#### How to complete this task
Search the records for the word "pose" and copy every line in which it occurs.

Items from a data source

□ □ □ □ □

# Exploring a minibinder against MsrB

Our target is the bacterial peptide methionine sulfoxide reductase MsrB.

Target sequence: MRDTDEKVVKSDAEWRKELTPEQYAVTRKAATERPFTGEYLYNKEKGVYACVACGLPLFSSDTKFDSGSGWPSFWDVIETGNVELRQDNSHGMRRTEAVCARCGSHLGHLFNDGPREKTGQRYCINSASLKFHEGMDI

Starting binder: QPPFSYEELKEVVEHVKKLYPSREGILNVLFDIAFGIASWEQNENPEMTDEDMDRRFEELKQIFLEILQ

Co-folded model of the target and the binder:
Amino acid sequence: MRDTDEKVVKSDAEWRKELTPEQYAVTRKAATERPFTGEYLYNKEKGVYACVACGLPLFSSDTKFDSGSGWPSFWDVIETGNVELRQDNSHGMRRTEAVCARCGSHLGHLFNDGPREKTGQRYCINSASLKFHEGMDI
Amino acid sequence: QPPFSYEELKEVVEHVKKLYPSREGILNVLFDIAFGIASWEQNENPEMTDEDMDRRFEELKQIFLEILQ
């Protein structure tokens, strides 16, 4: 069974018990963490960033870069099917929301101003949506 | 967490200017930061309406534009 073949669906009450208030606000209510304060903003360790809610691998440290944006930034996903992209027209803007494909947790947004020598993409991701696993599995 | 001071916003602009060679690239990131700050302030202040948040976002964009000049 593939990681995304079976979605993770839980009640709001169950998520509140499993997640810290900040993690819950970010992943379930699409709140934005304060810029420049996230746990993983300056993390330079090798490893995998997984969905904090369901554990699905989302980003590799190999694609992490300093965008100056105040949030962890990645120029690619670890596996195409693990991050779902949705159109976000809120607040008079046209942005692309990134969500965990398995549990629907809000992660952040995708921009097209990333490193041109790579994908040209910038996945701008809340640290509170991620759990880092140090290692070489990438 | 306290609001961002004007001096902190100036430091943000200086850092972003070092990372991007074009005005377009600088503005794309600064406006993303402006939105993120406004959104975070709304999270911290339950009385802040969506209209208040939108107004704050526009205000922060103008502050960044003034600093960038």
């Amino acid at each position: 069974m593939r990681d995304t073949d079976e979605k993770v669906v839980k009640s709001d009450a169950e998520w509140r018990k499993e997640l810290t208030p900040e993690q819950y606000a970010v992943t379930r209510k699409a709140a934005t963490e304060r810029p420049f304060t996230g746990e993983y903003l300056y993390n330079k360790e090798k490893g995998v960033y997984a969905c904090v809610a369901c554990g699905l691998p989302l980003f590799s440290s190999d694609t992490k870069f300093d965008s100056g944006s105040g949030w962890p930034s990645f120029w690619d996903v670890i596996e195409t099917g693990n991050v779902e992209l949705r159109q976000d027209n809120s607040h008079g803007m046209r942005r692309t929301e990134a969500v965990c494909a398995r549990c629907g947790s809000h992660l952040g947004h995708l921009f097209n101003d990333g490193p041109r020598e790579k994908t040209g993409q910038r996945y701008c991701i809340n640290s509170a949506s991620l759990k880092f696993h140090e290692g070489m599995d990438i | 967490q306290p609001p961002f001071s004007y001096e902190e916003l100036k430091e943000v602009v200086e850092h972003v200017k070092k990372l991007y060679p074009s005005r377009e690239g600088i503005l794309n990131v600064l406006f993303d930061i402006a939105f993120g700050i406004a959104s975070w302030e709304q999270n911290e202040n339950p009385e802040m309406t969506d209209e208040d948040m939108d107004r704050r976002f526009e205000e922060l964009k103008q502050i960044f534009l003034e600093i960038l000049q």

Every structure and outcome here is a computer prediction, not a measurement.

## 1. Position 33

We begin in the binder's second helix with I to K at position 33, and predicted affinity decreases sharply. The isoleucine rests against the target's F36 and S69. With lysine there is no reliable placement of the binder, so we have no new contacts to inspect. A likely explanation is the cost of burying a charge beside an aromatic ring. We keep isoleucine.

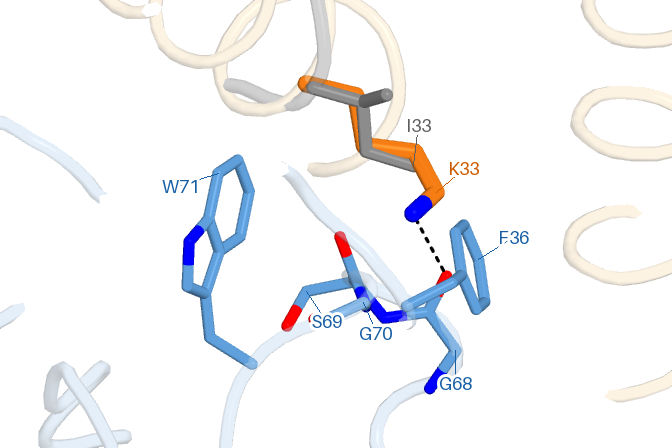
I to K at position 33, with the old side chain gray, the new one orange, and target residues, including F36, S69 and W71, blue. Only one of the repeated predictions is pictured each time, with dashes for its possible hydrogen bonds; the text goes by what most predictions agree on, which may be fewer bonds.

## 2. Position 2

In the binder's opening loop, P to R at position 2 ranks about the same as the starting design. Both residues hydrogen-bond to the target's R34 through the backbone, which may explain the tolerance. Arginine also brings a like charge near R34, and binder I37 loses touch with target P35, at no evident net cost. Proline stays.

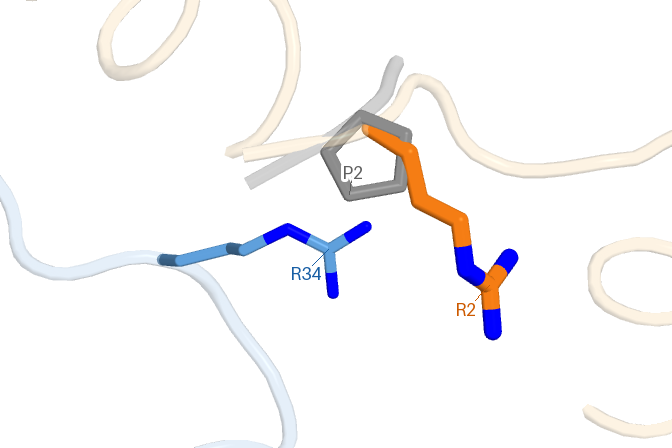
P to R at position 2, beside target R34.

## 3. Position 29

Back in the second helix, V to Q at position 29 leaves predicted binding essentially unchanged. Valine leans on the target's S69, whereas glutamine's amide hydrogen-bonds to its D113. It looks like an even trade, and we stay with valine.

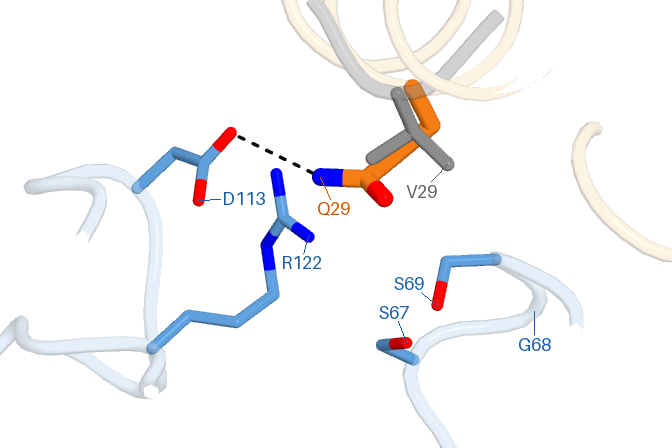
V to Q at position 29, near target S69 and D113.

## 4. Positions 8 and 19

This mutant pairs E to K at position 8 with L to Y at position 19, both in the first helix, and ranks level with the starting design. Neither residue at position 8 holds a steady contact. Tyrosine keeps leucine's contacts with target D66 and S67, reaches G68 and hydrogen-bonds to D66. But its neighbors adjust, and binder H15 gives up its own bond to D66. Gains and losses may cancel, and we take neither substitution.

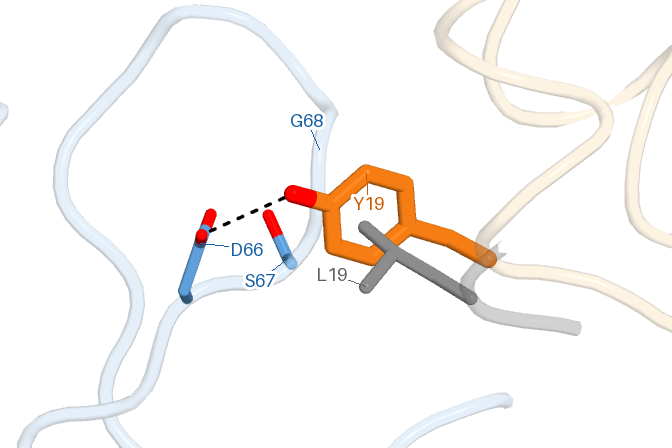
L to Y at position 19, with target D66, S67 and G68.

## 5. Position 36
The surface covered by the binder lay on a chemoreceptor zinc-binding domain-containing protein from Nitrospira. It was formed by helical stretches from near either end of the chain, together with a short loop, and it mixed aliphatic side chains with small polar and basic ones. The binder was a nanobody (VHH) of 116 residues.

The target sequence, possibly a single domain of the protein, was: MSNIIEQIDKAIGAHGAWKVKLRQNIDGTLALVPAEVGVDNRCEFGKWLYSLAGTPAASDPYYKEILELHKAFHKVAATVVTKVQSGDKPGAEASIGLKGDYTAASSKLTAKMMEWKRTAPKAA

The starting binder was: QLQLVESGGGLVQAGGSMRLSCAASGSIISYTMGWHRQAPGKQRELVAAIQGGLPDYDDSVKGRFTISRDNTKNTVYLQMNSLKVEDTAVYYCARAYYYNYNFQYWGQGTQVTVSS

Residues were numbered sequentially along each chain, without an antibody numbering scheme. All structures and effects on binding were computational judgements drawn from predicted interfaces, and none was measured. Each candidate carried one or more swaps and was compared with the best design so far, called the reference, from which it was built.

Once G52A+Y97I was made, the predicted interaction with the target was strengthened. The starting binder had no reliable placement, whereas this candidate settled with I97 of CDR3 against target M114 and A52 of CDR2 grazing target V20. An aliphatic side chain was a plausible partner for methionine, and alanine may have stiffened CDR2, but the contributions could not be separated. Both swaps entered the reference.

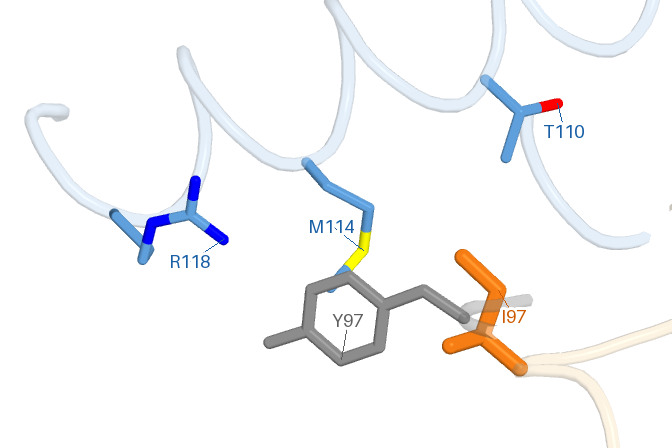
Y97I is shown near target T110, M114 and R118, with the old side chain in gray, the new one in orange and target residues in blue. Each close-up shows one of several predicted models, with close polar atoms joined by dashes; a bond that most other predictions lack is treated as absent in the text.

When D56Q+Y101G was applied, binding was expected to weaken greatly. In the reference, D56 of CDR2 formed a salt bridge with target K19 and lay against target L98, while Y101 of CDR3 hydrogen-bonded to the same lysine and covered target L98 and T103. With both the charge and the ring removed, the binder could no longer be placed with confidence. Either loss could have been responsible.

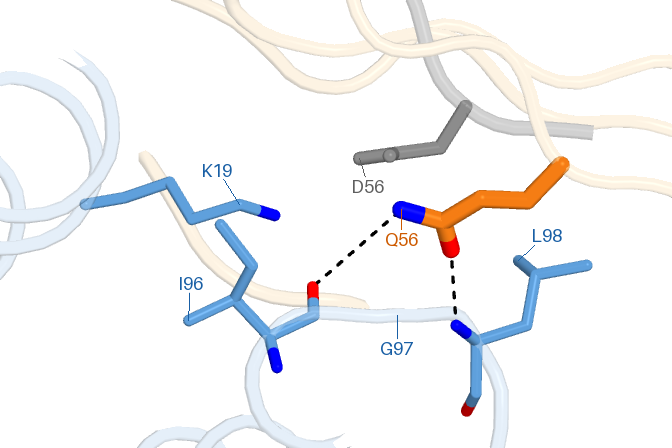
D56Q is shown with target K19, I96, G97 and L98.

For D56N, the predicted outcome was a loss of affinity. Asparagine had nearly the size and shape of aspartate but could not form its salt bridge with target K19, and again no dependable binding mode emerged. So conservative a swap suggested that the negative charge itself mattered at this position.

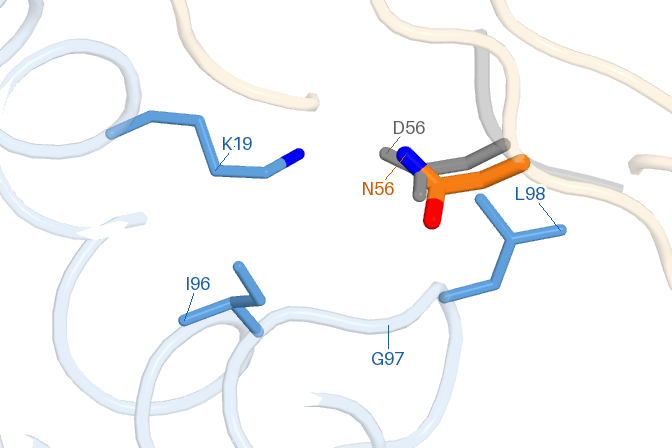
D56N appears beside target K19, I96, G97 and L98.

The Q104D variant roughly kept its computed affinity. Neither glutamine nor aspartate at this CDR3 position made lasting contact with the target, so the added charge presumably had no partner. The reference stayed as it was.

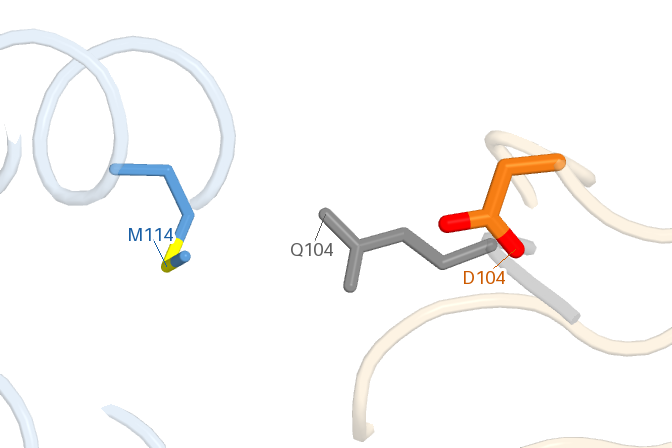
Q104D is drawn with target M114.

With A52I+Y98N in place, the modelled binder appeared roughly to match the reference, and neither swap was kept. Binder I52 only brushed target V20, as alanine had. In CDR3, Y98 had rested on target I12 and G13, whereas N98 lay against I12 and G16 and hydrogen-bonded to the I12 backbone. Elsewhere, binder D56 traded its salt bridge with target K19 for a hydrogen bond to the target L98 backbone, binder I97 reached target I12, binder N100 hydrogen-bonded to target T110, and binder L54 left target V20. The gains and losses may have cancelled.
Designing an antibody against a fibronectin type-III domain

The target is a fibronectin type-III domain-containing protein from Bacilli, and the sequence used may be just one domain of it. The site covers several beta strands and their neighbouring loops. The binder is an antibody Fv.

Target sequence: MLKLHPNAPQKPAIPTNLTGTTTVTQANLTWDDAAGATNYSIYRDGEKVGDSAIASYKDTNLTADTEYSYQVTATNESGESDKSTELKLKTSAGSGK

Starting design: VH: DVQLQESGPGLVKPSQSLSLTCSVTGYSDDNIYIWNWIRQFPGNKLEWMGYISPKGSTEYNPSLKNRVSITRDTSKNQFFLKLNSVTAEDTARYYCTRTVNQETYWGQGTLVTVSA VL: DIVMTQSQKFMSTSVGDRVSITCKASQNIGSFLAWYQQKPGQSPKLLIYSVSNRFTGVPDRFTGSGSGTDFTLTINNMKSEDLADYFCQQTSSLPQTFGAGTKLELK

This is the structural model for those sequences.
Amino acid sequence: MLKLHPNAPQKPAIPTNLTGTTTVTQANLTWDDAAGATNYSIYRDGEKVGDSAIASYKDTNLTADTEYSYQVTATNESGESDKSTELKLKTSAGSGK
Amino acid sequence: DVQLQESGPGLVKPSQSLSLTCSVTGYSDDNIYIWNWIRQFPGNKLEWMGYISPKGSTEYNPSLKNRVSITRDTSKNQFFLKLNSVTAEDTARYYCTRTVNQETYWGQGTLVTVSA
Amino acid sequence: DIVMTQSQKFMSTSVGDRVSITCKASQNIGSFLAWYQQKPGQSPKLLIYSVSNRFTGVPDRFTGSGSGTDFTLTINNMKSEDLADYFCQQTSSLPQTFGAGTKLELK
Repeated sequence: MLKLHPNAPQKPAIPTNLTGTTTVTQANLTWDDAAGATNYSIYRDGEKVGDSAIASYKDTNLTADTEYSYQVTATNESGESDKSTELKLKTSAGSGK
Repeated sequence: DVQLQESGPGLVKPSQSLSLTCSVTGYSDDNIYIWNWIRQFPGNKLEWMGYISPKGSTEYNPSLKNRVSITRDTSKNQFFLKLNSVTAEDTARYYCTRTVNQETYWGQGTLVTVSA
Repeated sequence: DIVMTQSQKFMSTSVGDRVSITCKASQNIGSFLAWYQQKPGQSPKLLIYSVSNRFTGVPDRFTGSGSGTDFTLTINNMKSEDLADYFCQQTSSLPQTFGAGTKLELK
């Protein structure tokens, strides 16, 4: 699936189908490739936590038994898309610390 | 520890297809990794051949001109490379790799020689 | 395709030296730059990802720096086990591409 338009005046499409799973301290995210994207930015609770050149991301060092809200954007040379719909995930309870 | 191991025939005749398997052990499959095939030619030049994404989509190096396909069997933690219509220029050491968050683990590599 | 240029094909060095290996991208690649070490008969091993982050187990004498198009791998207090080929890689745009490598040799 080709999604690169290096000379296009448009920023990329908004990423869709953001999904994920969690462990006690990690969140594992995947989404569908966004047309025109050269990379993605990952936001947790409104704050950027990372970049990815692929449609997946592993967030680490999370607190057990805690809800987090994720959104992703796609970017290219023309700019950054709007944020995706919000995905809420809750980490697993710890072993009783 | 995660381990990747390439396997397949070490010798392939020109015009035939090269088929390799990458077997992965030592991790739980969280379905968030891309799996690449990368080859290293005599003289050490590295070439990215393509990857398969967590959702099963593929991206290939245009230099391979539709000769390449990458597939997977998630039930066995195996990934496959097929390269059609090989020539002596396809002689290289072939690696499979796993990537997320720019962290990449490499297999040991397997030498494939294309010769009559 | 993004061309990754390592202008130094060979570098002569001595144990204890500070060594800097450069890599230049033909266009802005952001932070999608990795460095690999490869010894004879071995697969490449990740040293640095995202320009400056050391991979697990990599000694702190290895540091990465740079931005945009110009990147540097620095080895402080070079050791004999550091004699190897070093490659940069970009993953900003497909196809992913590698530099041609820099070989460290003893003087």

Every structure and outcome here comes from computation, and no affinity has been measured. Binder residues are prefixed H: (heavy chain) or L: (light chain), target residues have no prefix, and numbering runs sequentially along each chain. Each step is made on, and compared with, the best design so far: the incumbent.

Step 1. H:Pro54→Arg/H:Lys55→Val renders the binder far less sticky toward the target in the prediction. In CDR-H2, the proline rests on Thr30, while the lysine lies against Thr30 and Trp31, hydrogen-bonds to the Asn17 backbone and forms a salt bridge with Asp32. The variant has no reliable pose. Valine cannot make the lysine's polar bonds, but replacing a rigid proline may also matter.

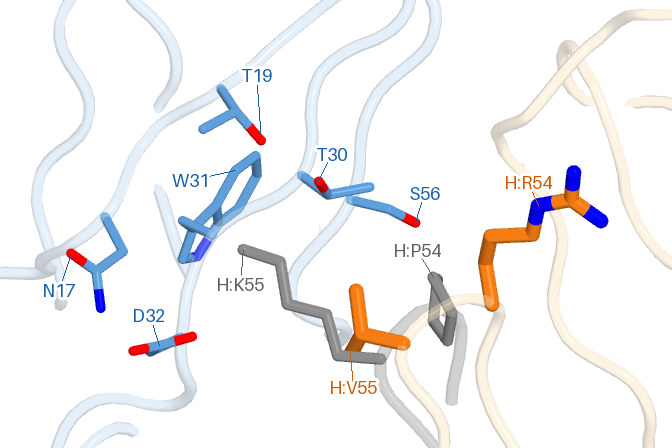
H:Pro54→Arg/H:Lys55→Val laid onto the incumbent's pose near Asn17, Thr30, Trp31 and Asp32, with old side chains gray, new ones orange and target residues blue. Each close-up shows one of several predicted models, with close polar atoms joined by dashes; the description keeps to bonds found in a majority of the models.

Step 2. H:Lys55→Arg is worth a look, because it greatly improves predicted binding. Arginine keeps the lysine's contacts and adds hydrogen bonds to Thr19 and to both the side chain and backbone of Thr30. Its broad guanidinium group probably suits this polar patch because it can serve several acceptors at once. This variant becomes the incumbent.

□ □ □ □ □

#### Solution below
Step 1. H:Pro54→Arg/H:Lys55→Val renders the binder far less sticky toward the target in the prediction. In CDR-H2, the proline rests on Thr30, while the lysine lies against Thr30 and Trp31, hydrogen-bonds to the Asn17 backbone and forms a salt bridge with Asp32. The variant has no reliable pose. Valine cannot make the lysine's polar bonds, but replacing a rigid proline may also matter.
H:Pro54→Arg/H:Lys55→Val laid onto the incumbent's pose near Asn17, Thr30, Trp31 and Asp32, with old side chains gray, new ones orange and target residues blue. Each close-up shows one of several predicted models, with close polar atoms joined by dashes; the description keeps to bonds found in a majority of the models.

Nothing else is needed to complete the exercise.